The U.S. Supreme Court agreed last week to step into a debate about whether state efforts to intervene in the management of local school districts triggers protections under the federal Voting Rights Act of 1965.
The high court, acting in the week before the formal opening of its new term, said it would hear an appeal from the state of Texas, which argues that the state should not have to seek approval from the federal Department of Justice each time it wants to send a state monitor or management team to a troubled district.
Texas is covered by Section 5 of the voting-rights law. That section requires states and counties with a history of discrimination in voting to seek federal approval of any change in laws or procedures affecting voting. Section 5 covers all of Alabama, Alaska, Arizona, Georgia, Louisiana, Mississippi, South Carolina, Texas, and Virginia. It also covers certain jurisdictions in California, Florida, Michigan, New Hampshire, New York, North Carolina, and South Dakota. (“State Takeovers Run Afoul of Voting Rights Act,” Sept. 11, 1996.)
The dispute in Texas v. U.S. (Case No. 97-29) concerns a 1995 law that gave state education officials an array of tools for intervening in districts with financial or educational deficiencies.
The state submitted the law to the Justice Department for “preclearance,” or federal approval, under the Voting Rights Act, but said it did not believe most of its provisions required preclearance.
The state pointed out that the law does not allow state monitors to alter school district elections, set district tax rates, or change the overall spending in a school budget. The law also limits the duration of monitors’ and management teams’ authority to 90 days before requiring renewal.

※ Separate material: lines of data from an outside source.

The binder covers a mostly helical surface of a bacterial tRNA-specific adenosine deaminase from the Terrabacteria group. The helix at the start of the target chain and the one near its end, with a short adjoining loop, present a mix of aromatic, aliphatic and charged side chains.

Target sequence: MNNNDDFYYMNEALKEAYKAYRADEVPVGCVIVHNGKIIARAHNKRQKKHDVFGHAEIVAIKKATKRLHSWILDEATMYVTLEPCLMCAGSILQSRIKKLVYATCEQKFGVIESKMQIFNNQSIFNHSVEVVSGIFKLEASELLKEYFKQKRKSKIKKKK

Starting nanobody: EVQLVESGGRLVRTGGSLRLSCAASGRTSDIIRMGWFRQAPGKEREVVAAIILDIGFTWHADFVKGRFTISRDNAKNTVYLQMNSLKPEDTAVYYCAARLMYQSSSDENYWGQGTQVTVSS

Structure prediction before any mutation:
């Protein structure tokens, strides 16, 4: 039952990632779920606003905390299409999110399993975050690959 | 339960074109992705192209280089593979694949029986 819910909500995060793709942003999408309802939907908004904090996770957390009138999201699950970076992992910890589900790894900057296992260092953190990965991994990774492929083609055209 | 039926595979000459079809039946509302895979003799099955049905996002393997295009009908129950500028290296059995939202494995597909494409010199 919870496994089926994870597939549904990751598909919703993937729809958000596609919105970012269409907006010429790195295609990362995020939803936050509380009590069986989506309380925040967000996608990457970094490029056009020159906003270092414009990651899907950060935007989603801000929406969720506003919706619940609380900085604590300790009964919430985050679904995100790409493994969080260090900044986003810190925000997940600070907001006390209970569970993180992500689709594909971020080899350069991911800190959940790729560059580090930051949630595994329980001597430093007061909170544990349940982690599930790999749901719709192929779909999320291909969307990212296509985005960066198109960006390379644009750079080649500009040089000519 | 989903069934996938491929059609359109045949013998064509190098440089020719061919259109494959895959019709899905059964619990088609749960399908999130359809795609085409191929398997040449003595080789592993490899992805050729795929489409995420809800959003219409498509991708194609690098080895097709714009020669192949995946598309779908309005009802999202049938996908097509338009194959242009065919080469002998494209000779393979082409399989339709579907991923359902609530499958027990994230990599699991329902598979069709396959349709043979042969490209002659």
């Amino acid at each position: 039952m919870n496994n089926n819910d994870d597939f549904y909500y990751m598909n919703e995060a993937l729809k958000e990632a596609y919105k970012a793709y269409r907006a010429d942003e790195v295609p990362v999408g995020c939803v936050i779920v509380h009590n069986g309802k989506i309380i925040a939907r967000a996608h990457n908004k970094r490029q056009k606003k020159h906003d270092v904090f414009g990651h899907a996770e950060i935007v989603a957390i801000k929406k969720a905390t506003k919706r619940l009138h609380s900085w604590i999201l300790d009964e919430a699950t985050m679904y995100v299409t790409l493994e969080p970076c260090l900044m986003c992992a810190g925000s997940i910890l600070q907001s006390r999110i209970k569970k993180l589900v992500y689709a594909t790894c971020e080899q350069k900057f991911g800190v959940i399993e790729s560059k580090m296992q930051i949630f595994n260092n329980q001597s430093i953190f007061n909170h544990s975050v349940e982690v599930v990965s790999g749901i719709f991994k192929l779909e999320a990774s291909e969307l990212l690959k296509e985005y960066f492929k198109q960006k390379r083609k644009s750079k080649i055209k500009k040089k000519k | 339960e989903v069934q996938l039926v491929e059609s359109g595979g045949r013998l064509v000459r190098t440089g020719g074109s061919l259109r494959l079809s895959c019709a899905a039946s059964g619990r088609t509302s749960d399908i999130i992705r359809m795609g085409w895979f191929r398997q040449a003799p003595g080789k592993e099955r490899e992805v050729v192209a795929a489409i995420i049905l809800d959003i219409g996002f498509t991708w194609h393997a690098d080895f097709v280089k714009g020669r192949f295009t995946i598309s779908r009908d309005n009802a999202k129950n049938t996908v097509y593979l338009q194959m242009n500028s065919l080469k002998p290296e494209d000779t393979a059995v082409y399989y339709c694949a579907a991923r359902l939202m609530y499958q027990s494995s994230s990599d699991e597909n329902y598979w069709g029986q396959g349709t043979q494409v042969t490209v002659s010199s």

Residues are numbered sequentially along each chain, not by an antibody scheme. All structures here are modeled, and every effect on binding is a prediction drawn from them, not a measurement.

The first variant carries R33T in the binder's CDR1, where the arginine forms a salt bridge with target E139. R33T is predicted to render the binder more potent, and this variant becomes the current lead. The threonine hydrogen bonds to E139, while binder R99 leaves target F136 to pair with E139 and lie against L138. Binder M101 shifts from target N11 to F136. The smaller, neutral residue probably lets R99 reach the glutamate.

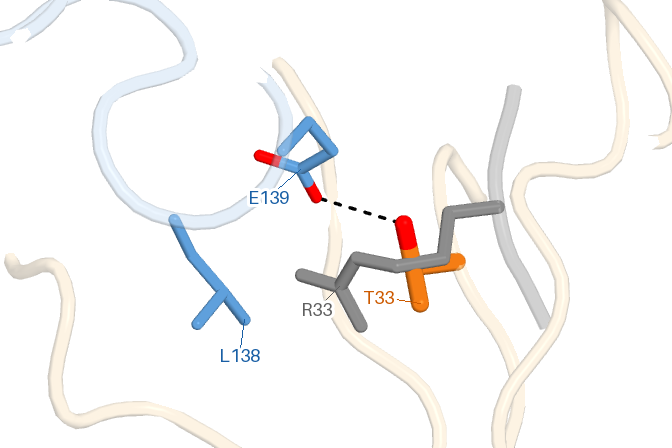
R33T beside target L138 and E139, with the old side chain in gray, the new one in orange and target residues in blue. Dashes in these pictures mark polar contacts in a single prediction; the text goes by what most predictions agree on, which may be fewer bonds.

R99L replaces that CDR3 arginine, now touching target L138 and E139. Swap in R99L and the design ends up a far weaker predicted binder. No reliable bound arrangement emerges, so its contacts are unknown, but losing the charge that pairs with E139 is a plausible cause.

Thus, such interventions are not really changes in voting as defined under the Voting Rights Act, the state argued.
Board ‘Takeover’ Seen
But the Justice Department disagreed, saying that in its view the Texas law allows for the “takeover” of an elected school board and the performance of many of its traditional functions.
The “replacement, de facto or otherwise, of an elected school board by an appointed master, management team, or board of managers” must be precleared on a case-by-case basis, the department said in a 1995 letter to the state.
Texas sued in federal district court in Washington, seeking a declaration that it would not need to get preclearance each time it wanted to send in a monitor or management team.
A special three-judge court said in a unanimous ruling in March that it could not grant such a blanket request.
The Supreme Court on Sept. 29 agreed to hear the state’s appeal of that ruling.
“When we think a district needs a master or a management team, they need it right away, and it takes months to get preclearance” from the Justice Department, said Debbie Graves Ratcliffe, a spokeswoman for the Texas Education Agency.
The agency sent a management team into the Wilmer-Hutchins school district last year, but only after waiting more than two months for the Justice Department to grant preclearance.
The state has begun initial intervention in 10 other troubled districts, Ms. Ratcliffe said.
The voting-rights question has also come up in New York City, where the Justice Department said Schools Chancellor Rudy F. Crew ran afoul of the Voting Rights Act when he tried to oust the elected board of one of the school system’s 32 subdistricts. Parts of New York City are covered by Section 5 of the Voting Rights Act. (“Crew, Justice Department At Odds Over N.Y.C. Board,” Nov. 27, 1996.)
The Texas case is likely to be argued before the high court in January, with a ruling by the end of the court’s term in late June or early July.